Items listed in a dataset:
══════════════════════════════
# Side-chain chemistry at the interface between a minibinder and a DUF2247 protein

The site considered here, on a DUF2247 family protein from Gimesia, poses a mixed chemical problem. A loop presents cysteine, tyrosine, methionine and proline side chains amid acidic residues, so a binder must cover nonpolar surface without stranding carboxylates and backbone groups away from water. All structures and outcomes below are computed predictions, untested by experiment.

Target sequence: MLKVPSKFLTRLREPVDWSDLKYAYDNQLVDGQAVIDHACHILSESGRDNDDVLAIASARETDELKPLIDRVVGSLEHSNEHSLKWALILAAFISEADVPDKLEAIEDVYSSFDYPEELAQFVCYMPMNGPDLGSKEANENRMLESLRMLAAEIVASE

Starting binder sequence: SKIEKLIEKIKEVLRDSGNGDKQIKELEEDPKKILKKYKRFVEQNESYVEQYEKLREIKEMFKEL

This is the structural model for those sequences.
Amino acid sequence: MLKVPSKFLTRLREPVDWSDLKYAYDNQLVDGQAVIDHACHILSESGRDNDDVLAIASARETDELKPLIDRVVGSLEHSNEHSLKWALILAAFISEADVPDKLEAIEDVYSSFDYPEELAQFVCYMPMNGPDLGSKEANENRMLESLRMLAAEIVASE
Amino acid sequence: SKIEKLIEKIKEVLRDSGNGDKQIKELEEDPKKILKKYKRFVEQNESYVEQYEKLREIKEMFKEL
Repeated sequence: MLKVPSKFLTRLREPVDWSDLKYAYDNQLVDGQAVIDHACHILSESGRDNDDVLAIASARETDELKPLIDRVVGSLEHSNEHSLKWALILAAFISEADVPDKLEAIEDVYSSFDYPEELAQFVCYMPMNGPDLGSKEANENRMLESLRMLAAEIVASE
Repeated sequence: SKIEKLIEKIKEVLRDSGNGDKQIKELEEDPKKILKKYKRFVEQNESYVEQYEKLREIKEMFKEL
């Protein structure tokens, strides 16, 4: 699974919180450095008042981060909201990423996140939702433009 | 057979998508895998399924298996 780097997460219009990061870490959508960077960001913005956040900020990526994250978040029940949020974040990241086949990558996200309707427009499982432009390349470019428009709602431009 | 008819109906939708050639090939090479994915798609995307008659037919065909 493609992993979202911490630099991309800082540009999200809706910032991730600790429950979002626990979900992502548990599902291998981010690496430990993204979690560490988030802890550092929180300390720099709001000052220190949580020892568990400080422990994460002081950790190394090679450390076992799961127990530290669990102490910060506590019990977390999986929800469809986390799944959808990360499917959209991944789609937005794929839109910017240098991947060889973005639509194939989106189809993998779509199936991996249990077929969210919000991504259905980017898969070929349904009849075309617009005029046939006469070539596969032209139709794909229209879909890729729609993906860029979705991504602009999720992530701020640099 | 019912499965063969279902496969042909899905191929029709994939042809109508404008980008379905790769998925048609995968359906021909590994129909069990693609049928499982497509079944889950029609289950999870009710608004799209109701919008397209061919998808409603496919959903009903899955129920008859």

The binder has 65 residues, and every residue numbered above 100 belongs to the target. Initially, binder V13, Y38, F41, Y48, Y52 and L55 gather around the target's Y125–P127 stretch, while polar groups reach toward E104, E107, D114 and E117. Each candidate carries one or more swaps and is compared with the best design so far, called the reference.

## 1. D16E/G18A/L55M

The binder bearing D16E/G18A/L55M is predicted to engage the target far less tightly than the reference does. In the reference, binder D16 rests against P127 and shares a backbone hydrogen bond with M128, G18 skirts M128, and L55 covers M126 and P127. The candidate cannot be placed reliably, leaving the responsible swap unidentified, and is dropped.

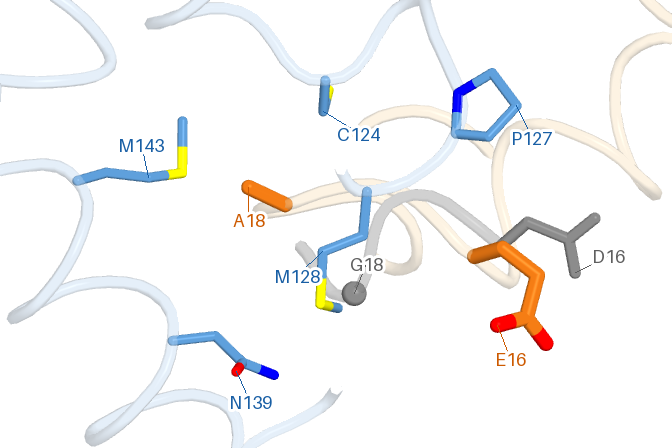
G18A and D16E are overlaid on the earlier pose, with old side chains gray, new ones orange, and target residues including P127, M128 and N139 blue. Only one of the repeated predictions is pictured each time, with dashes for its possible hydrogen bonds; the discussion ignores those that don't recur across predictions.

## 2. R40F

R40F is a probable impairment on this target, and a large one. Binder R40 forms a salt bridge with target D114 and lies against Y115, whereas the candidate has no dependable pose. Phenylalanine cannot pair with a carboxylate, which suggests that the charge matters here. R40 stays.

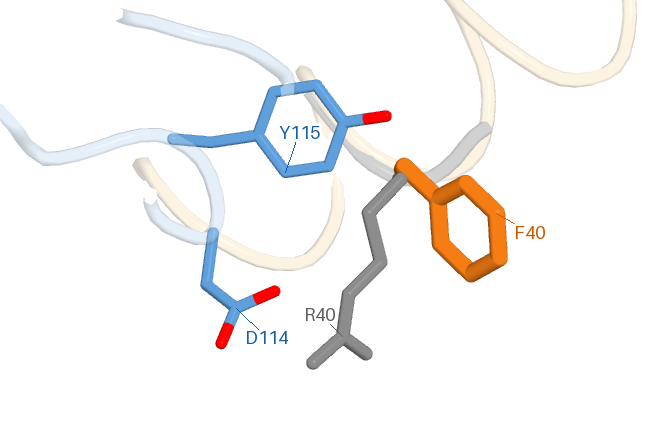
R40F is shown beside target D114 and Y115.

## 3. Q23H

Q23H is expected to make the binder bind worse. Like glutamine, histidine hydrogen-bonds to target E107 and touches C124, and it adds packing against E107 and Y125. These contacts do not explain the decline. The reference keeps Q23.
══════════════════════════════
*Description of the task:* Reproduce each line from the records that contains the word "candidate".

*Solution to the exercise:*
The binder has 65 residues, and every residue numbered above 100 belongs to the target. Initially, binder V13, Y38, F41, Y48, Y52 and L55 gather around the target's Y125–P127 stretch, while polar groups reach toward E104, E107, D114 and E117. Each candidate carries one or more swaps and is compared with the best design so far, called the reference.
The binder bearing D16E/G18A/L55M is predicted to engage the target far less tightly than the reference does. In the reference, binder D16 rests against P127 and shares a backbone hydrogen bond with M128, G18 skirts M128, and L55 covers M126 and P127. The candidate cannot be placed reliably, leaving the responsible swap unidentified, and is dropped.
R40F is a probable impairment on this target, and a large one. Binder R40 forms a salt bridge with target D114 and lies against Y115, whereas the candidate has no dependable pose. Phenylalanine cannot pair with a carboxylate, which suggests that the charge matters here. R40 stays.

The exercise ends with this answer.